[DATA TO USE]

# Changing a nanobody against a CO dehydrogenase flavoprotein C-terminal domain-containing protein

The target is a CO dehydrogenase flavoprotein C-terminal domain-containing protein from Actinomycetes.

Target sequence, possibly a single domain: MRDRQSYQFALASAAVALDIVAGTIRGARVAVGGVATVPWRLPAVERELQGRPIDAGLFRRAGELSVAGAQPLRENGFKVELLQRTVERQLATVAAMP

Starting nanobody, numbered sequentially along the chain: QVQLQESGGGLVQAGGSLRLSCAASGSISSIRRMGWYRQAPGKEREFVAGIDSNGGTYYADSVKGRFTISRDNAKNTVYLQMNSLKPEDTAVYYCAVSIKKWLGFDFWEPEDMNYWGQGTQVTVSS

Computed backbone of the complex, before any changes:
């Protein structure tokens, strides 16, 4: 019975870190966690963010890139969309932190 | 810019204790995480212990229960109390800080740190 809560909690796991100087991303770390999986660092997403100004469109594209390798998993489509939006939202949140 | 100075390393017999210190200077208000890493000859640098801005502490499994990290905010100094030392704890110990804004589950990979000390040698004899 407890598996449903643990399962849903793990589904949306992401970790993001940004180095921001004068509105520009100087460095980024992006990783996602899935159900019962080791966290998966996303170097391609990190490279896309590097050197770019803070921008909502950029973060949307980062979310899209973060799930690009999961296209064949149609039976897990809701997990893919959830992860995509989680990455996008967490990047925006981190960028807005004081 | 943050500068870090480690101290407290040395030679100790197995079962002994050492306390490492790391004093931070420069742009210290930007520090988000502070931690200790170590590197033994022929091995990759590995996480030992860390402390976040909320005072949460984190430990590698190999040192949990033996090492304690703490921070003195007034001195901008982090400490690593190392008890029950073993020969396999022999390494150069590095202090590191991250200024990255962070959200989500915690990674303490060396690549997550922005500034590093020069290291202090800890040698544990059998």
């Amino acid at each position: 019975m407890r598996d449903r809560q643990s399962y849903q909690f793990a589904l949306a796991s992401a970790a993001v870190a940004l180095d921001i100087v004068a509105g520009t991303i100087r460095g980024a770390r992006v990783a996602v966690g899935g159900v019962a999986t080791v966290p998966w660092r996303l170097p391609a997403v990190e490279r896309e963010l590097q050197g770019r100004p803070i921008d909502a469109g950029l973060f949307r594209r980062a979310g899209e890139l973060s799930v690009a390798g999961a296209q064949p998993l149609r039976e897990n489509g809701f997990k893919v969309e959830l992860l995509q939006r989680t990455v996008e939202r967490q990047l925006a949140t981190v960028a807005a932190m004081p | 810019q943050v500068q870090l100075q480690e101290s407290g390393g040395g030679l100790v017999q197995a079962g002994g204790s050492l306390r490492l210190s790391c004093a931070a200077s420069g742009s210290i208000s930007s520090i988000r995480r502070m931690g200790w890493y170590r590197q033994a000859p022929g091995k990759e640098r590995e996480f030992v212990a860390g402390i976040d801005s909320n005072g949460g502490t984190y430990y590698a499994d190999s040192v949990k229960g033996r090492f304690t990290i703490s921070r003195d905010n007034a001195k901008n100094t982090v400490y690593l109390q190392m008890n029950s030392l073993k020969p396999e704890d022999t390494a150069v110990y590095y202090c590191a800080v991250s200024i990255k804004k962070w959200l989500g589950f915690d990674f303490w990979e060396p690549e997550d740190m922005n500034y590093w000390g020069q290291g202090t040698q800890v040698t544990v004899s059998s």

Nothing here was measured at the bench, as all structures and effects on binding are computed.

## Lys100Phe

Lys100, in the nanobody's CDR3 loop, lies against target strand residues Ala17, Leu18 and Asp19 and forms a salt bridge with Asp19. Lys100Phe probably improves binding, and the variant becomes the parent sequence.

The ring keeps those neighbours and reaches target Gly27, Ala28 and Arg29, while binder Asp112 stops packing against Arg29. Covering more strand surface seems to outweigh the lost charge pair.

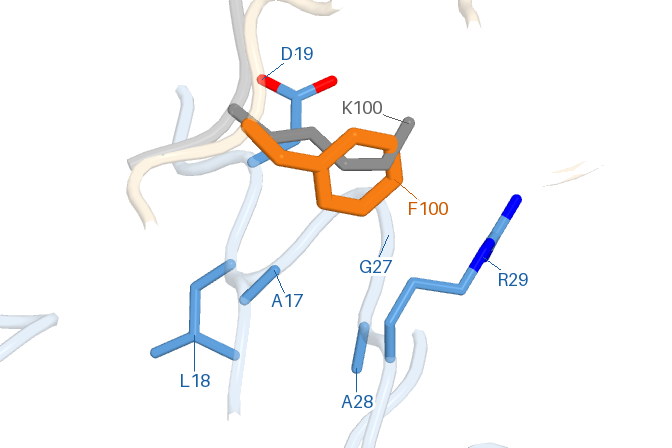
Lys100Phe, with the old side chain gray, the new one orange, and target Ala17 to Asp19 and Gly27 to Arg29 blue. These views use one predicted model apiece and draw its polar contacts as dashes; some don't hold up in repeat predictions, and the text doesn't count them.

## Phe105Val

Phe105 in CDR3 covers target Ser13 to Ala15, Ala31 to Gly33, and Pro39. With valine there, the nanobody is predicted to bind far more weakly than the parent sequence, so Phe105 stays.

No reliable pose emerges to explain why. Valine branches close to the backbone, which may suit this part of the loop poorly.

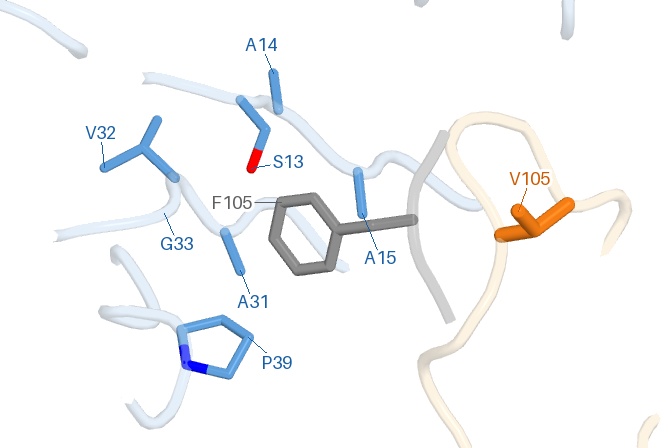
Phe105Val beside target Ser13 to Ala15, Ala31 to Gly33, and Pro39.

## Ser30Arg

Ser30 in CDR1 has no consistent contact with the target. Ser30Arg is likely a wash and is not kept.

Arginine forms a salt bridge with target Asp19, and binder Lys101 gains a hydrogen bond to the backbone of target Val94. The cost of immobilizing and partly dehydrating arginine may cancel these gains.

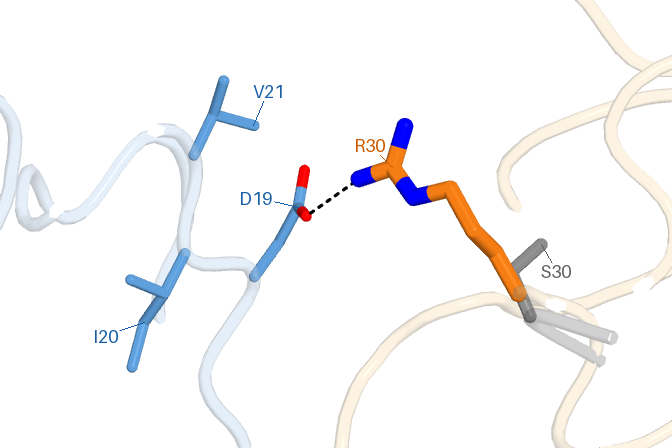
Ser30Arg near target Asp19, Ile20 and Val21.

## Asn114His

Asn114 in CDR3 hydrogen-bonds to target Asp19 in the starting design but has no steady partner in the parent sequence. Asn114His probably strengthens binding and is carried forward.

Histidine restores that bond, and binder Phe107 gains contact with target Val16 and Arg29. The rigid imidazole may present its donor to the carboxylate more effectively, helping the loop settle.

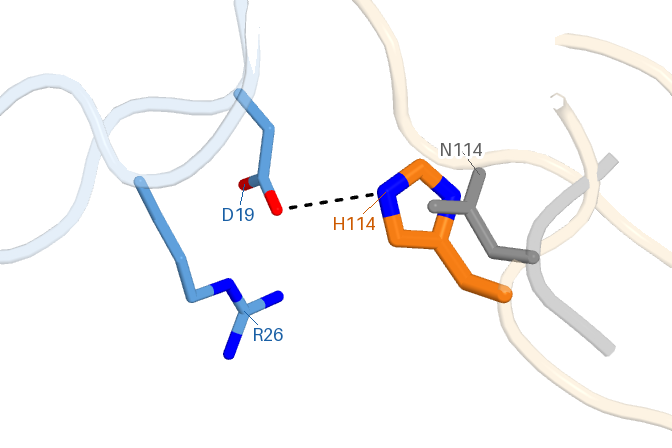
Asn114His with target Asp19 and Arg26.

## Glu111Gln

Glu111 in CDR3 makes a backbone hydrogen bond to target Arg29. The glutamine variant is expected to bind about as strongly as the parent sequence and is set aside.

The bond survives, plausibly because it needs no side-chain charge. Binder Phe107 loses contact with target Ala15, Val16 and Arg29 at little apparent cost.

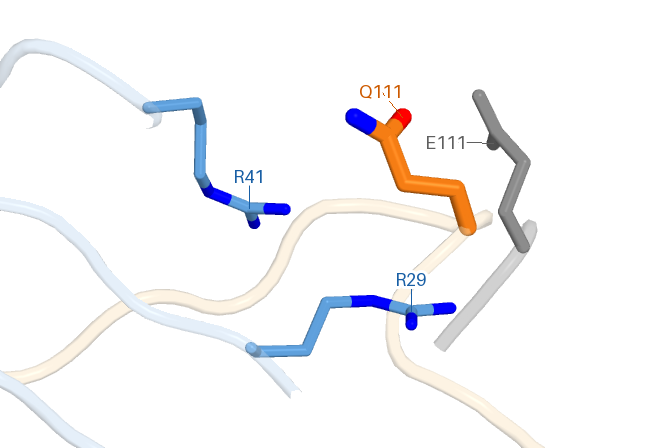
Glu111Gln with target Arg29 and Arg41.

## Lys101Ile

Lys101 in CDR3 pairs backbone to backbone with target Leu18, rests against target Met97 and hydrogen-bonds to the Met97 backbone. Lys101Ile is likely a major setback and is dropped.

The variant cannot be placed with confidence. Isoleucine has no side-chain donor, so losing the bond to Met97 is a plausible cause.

[/DATA TO USE]

_TO DO_. The answer is the lines above from the one with "Ser30Arg near target Asp19, Ile20 and Val21." to the one with "Asn114His with target Asp19 and Arg26.", set down exactly, with no pictures.

_OUTPUT BELOW_.
Ser30Arg near target Asp19, Ile20 and Val21.

## Asn114His

Asn114 in CDR3 hydrogen-bonds to target Asp19 in the starting design but has no steady partner in the parent sequence. Asn114His probably strengthens binding and is carried forward.

Histidine restores that bond, and binder Phe107 gains contact with target Val16 and Arg29. The rigid imidazole may present its donor to the carboxylate more effectively, helping the loop settle.

Asn114His with target Asp19 and Arg26.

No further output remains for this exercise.